I thought my disdain for the management, my desire to be closer to home, and eagerness to take the next step in my career would shield me from any sadness. I was wrong. As the day draws closer and closer, reality sets in more and more that I’m leaving. I’m actually leaving. Furthermore, as I come to grips with this reality, I realize more and more how hard this will be. I have known for months that I was leaving and I have been trying to come up with a way to tell my co-workers for quite some time and have not done it yet. Do I call a meeting, tell them all individually, or send out an email? What I don’t want is for people to find out haphazardly or through the grapevine; at least not the ones I care about. The people I care about, I want them to get it directly from me and no other source.
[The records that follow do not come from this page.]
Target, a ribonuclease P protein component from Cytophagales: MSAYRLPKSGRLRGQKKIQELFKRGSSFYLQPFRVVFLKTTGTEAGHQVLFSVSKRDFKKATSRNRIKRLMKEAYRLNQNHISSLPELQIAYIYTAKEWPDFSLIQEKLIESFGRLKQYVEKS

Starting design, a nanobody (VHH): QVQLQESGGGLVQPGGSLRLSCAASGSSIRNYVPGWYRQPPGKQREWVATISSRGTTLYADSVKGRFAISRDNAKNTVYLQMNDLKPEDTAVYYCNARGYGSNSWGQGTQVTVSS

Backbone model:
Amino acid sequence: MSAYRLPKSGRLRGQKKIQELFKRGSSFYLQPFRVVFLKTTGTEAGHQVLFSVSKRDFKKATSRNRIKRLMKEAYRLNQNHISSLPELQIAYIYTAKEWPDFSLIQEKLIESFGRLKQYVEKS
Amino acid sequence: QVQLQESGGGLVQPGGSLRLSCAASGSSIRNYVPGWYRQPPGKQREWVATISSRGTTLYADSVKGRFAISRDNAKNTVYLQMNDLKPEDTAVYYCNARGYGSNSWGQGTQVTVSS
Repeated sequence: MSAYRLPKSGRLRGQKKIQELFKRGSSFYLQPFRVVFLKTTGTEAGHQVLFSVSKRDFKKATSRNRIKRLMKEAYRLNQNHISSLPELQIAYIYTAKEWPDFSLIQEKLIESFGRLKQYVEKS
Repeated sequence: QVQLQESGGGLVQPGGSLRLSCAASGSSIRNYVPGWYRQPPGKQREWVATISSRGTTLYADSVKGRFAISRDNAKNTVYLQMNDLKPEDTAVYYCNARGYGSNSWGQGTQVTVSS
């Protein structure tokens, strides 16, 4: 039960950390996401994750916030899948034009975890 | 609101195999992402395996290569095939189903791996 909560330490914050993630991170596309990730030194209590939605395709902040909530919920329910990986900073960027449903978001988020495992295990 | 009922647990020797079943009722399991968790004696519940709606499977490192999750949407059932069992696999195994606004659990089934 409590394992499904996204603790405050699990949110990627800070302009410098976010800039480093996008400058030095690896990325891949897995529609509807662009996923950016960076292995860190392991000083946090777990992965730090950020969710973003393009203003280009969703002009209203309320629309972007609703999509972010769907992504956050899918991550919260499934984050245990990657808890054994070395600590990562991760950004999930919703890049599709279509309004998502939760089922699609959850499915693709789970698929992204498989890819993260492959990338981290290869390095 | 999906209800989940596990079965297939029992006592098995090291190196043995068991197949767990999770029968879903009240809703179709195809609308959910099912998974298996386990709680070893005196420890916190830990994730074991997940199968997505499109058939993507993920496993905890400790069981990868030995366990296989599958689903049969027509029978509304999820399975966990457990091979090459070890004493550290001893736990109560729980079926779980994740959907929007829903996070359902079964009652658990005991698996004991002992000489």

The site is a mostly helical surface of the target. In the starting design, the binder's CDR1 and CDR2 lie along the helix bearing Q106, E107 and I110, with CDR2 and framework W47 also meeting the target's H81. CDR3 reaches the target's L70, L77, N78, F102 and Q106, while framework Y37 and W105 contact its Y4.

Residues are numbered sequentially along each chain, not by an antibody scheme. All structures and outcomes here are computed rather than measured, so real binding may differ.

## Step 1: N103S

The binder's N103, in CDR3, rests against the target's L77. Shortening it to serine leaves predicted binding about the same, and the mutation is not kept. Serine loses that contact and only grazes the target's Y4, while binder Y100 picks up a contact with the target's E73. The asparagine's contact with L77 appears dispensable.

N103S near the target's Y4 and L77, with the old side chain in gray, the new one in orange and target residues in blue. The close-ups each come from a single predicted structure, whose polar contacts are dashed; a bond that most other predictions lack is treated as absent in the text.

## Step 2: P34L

I think I at least owe them that. However, how do I say it? What do I say? What if somebody starts to cry? What if I start to cry? I think I have to just man up and do it and be ready to deal with whatever backlash may occur. Chicago has been good to me and so have my beloved co-workers but that doesn’t change the fact that it’s time to move on.
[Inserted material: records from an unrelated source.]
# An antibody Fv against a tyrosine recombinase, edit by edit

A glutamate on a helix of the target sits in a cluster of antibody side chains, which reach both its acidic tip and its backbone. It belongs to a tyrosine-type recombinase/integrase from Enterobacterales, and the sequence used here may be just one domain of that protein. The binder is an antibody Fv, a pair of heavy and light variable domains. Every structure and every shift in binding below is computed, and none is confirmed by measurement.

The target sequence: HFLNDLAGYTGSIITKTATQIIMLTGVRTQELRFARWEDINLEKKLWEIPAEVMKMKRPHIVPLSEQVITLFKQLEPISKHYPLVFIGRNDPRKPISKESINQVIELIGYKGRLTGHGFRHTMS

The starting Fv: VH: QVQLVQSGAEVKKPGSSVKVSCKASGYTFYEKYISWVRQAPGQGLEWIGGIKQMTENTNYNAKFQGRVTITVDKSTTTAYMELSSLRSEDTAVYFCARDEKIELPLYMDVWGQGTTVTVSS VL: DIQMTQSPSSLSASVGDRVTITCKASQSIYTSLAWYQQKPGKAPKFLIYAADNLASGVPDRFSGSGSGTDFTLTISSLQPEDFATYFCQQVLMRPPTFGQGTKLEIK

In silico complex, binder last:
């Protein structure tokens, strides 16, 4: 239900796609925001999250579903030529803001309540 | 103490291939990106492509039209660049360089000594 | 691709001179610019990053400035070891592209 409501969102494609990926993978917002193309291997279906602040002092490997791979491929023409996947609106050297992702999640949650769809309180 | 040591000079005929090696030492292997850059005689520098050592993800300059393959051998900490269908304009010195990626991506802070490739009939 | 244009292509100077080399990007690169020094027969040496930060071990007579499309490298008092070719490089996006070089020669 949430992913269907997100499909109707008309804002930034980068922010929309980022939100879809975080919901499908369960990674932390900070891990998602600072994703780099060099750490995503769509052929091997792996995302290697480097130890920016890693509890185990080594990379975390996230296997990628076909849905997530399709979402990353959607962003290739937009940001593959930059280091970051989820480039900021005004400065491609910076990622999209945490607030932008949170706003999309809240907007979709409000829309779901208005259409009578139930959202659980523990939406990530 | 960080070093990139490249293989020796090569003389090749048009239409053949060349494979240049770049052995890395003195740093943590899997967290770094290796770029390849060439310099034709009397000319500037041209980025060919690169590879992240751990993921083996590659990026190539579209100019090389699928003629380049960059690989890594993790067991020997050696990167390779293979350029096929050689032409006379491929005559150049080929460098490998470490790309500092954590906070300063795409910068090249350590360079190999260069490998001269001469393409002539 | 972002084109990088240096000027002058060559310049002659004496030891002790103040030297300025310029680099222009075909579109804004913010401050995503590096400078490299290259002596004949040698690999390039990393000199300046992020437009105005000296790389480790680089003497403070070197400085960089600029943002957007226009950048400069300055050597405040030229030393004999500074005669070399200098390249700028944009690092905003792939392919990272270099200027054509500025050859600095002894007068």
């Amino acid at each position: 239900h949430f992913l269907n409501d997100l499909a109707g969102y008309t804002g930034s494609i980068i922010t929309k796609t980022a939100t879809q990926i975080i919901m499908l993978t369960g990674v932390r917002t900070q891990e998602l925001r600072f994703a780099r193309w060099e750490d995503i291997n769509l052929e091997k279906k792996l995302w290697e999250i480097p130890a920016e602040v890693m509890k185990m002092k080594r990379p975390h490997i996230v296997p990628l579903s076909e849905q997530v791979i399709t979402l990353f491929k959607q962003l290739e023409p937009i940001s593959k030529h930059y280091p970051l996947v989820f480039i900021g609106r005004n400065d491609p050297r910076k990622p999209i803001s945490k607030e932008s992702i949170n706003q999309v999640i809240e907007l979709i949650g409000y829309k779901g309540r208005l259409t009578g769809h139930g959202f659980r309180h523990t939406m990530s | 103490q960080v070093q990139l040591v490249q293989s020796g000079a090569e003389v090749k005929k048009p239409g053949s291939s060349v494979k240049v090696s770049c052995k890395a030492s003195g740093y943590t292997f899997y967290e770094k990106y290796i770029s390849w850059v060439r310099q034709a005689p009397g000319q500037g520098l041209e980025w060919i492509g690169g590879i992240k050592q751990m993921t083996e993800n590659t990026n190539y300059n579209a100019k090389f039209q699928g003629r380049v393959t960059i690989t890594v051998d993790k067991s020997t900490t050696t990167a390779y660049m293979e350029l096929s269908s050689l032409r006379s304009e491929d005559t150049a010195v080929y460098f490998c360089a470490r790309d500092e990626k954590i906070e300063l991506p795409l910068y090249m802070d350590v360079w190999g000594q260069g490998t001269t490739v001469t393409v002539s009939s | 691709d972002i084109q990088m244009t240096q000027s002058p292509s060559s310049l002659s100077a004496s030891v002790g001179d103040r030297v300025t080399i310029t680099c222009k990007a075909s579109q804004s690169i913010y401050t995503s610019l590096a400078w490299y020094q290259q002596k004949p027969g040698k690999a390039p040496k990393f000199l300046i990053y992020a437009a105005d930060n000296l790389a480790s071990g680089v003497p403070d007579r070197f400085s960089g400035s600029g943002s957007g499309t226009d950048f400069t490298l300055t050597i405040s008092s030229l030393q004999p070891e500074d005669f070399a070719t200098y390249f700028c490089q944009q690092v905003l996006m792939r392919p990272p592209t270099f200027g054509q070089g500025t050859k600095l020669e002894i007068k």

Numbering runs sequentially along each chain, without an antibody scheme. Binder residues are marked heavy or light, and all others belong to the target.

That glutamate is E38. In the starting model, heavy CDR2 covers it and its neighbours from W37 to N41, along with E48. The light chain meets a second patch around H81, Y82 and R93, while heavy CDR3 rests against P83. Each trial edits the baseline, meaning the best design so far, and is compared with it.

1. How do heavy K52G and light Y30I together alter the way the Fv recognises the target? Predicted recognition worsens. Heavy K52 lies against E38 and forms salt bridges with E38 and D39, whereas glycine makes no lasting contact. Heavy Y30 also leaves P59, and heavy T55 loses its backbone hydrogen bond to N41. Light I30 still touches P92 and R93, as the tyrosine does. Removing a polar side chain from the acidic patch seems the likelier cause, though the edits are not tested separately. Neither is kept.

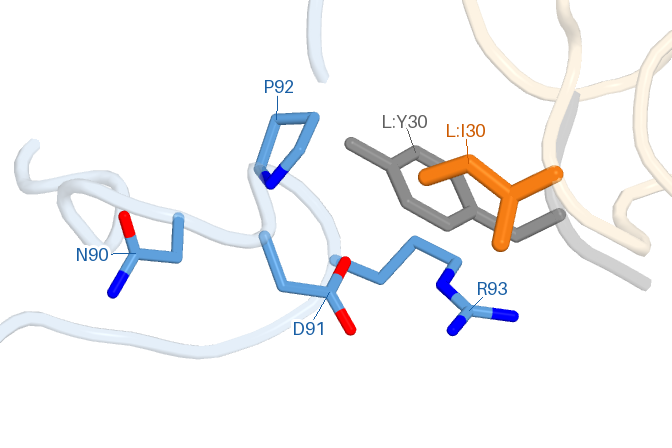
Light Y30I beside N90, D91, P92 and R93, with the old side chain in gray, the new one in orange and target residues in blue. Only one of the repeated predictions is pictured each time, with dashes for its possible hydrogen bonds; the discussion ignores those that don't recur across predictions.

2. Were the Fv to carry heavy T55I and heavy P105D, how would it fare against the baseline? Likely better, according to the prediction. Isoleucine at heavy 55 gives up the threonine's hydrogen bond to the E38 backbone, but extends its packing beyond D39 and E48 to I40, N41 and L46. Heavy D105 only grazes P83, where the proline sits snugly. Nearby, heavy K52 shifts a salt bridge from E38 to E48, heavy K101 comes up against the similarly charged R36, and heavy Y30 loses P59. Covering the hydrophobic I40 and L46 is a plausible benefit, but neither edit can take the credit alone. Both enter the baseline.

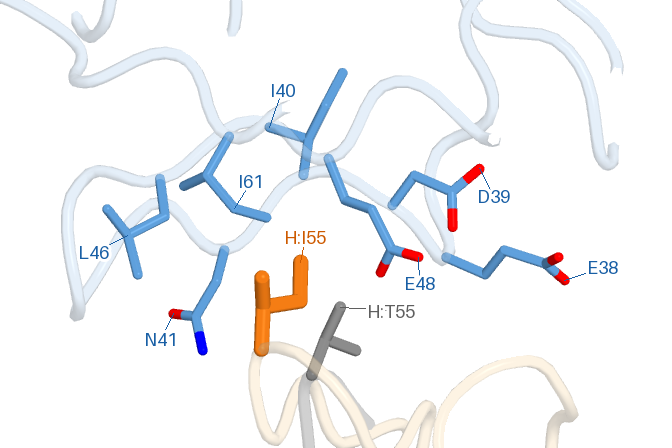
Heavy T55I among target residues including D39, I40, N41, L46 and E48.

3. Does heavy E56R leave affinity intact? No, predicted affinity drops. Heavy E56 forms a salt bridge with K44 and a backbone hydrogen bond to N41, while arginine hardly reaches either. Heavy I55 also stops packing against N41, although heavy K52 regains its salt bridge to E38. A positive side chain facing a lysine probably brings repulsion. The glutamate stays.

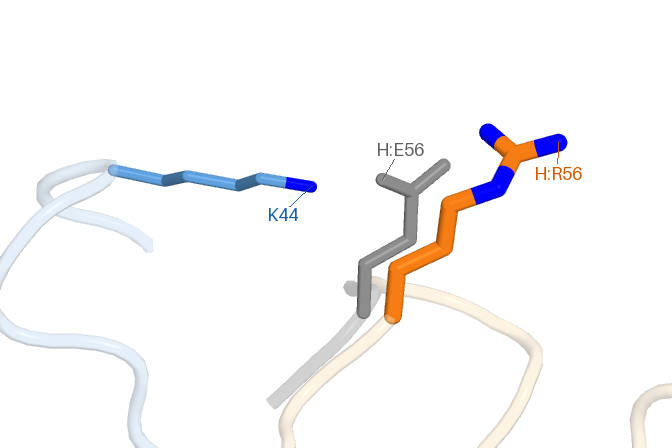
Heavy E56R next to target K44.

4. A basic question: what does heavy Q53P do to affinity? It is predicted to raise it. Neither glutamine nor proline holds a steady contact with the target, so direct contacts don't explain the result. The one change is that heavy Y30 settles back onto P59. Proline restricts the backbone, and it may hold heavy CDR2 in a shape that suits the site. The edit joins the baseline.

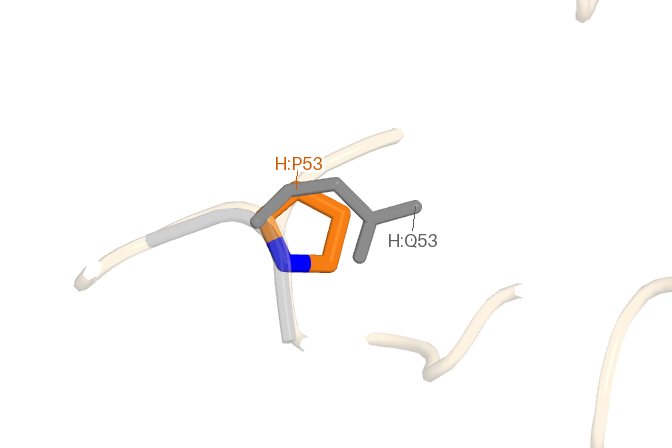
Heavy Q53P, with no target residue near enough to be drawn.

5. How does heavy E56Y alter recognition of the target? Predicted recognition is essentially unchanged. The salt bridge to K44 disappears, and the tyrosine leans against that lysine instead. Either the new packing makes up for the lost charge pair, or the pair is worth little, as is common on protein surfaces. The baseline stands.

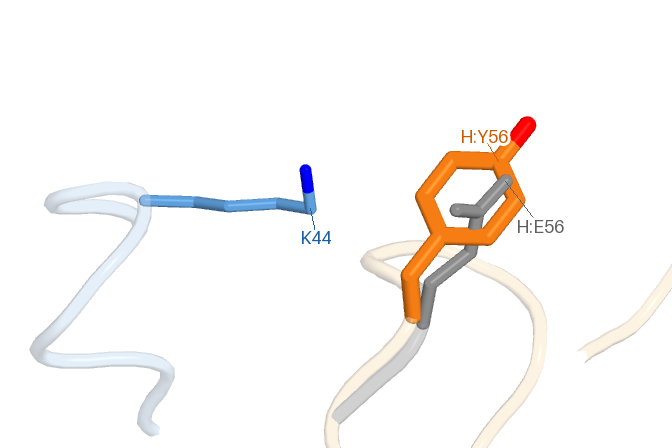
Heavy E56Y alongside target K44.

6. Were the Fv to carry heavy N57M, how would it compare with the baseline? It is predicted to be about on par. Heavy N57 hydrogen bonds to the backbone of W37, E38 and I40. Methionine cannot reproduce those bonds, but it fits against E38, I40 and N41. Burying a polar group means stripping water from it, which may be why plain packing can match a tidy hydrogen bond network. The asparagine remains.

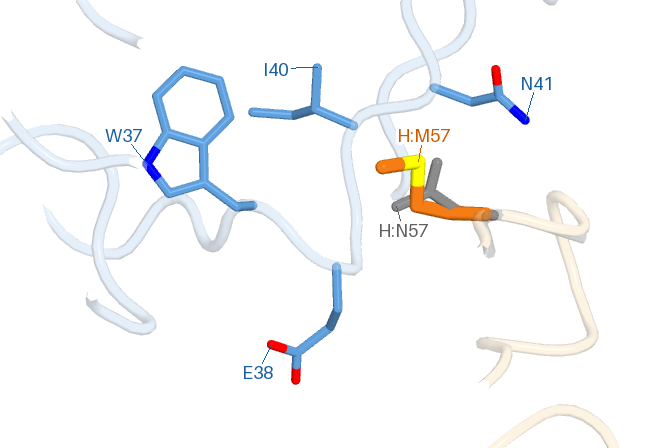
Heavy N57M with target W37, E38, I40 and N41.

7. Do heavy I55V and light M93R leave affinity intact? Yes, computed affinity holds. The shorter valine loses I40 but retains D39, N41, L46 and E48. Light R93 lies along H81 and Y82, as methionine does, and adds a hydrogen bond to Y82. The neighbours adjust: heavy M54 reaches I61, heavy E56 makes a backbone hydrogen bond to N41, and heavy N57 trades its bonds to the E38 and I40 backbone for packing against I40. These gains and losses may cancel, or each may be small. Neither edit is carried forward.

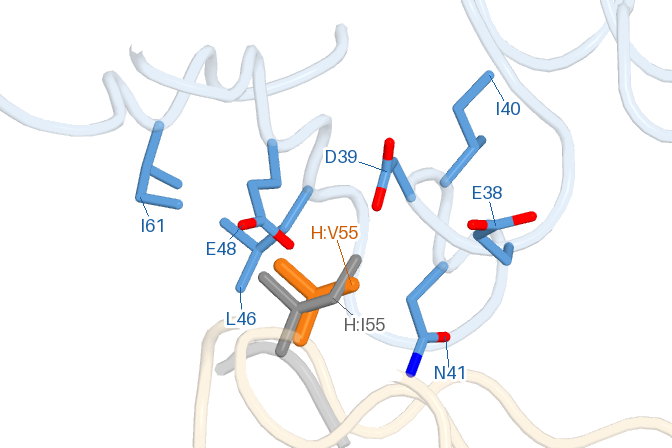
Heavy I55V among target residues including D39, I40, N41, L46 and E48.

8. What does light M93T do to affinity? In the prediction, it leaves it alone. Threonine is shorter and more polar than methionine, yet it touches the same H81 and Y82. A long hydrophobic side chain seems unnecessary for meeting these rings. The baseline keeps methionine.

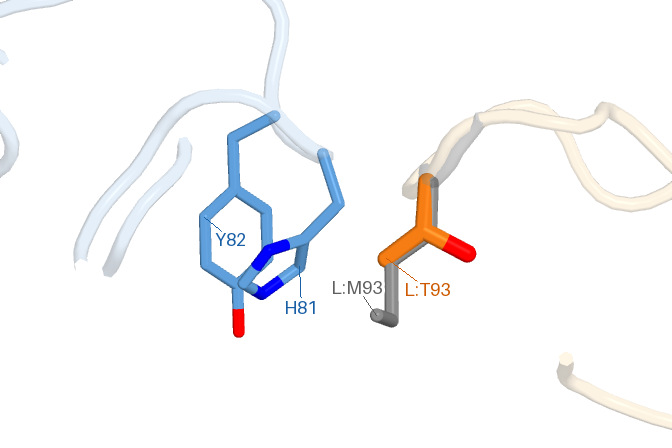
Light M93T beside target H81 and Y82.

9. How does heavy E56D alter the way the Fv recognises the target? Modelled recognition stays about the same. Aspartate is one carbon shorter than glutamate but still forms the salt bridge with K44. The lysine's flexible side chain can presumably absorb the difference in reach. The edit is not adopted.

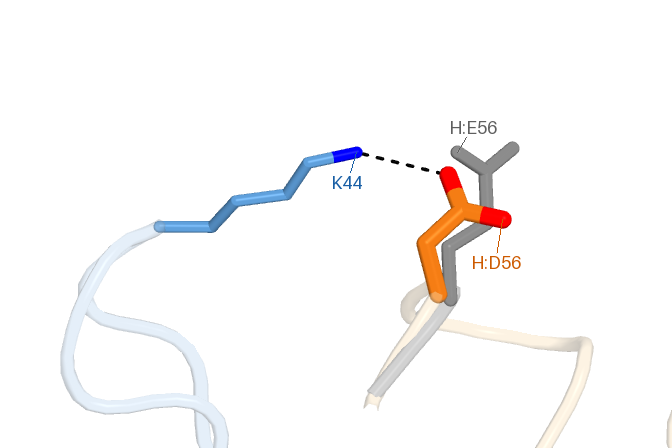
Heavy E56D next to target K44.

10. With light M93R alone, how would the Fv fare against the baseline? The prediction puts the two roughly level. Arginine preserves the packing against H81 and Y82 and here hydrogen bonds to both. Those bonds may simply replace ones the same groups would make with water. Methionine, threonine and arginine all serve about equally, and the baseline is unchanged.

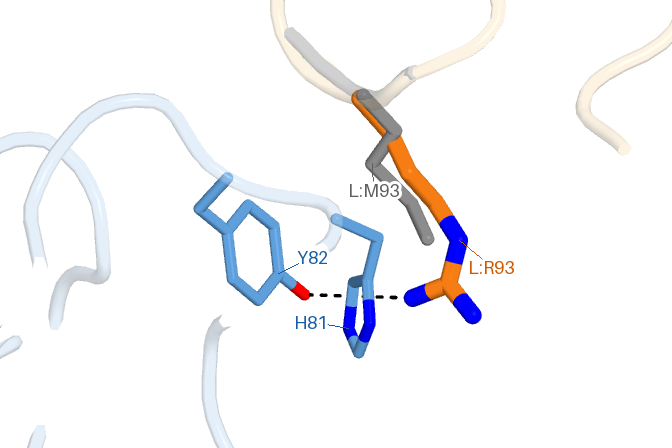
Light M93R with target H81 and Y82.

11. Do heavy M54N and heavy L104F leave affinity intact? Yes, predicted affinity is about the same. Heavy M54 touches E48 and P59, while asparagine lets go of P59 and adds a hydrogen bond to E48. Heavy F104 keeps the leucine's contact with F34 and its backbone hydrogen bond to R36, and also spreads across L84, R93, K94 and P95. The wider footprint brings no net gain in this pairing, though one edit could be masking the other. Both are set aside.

Anything that isn’t moving is dying. Water that is stagnant isn’t safe to drink. If you’re not moving forward, you’re moving backwards. While this move is certainly sooner than expected, the situation necessitates it. My family needs me; my community needs me; and a wonderful opportunity has come around for me to do all that and draw a paycheck every two weeks. What’s complicating the matter is this bond I have developed with this group of people that I work with that I never knew I could or would. They’ve really kept me from jumping off the ledge (figuratively speaking of course).
When I came to Chicago I was in a really bad place and I didn’t know how to deal with it. It was difficult opening up to people, difficult going to work, and difficult coming home. Everything was a chore and I was unhappy. Even without going into details about my life and where I was, they really helped me start down that road to healing and recovery. They made sure I got out, met people, went to mixers and receptions, and that I spent as little time alone with my crazy thoughts as possible. That time when I finally decided to get out of the house and kick it with them, things began to get better; not overnight but over time. As a result, I owe a lot of the happiness I’ve experienced in Chicago to them.
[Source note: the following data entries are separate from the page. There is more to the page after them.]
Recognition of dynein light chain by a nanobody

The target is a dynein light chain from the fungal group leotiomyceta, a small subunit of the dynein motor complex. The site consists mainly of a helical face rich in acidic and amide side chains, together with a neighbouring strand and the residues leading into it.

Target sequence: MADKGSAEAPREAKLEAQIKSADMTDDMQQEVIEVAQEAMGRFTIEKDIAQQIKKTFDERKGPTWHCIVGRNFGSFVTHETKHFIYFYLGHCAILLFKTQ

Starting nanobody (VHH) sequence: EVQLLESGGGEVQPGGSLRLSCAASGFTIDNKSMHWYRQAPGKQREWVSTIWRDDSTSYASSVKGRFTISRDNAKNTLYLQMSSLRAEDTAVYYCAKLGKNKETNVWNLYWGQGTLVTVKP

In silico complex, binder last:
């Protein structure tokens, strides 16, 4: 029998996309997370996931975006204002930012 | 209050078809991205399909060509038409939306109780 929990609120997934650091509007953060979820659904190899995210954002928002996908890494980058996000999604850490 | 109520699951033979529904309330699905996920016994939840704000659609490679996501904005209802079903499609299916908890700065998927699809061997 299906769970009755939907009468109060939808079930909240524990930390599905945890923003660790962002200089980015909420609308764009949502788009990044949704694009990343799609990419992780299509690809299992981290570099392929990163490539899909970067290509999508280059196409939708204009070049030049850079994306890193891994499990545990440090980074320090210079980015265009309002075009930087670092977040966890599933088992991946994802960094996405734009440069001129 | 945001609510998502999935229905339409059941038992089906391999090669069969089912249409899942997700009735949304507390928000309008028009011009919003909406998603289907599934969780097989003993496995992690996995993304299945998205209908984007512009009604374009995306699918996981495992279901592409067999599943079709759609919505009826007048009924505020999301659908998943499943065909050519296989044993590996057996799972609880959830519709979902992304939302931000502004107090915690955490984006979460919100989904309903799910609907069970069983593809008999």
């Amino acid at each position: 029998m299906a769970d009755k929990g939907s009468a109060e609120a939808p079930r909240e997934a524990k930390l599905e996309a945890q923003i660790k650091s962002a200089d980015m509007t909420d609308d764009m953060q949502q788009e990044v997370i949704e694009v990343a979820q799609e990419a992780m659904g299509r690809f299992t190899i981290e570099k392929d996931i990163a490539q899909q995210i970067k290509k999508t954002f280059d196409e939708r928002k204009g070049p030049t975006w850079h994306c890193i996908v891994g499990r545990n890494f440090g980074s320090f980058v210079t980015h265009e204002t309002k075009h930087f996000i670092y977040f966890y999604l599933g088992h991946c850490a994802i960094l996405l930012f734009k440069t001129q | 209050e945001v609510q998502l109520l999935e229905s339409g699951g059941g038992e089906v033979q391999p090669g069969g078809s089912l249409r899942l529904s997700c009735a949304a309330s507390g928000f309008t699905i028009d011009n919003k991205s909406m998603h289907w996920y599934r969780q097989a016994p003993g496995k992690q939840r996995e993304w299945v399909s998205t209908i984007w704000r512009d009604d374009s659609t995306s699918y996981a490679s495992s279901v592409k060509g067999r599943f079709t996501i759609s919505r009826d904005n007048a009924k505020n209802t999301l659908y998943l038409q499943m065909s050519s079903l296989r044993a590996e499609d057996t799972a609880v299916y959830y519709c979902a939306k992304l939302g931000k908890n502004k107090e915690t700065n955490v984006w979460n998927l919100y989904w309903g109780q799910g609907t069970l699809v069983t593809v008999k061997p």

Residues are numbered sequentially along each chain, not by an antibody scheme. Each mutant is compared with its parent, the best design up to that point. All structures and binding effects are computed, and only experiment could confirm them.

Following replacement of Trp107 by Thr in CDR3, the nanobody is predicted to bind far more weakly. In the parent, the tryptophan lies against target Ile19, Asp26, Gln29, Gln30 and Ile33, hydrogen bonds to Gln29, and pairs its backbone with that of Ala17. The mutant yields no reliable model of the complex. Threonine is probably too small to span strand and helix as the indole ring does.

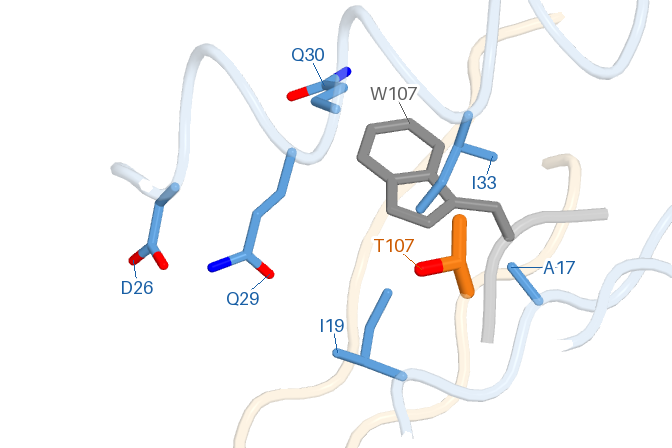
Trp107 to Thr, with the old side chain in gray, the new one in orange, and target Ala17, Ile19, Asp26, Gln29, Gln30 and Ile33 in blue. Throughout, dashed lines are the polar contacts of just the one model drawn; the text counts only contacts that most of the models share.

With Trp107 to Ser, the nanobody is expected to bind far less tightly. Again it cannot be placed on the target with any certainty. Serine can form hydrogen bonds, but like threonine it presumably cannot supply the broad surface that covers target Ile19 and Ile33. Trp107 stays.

This is tough! Much tougher than I envisioned and much tougher than I would like; but it is what it is. I know what I have to do and sometimes doing what you have to do means doing the hard thing, which in this case is walking away from them. As I sit here and type this post, I wrestle with my feelings, replaying all the long nights of buffoonery with the co-workers, initiations, drunken karaoke, office fraternization, the long days at court, the shared frustration with management, and how soon that will all be gone. I’ll be back soon enough and the 1,200 miles that will soon be between us isn’t going to stop me.
Alas, as the end of the road for us draws near and I still contemplate how to say goodbye, while I pack away my apartment; I’ll be sure to pack away the memories as well. It’s really hard to say goodbye, especially when you’re leaving such a great group of people. Stay up, be blessed and live every moment like it’s your last because you never know when it will be.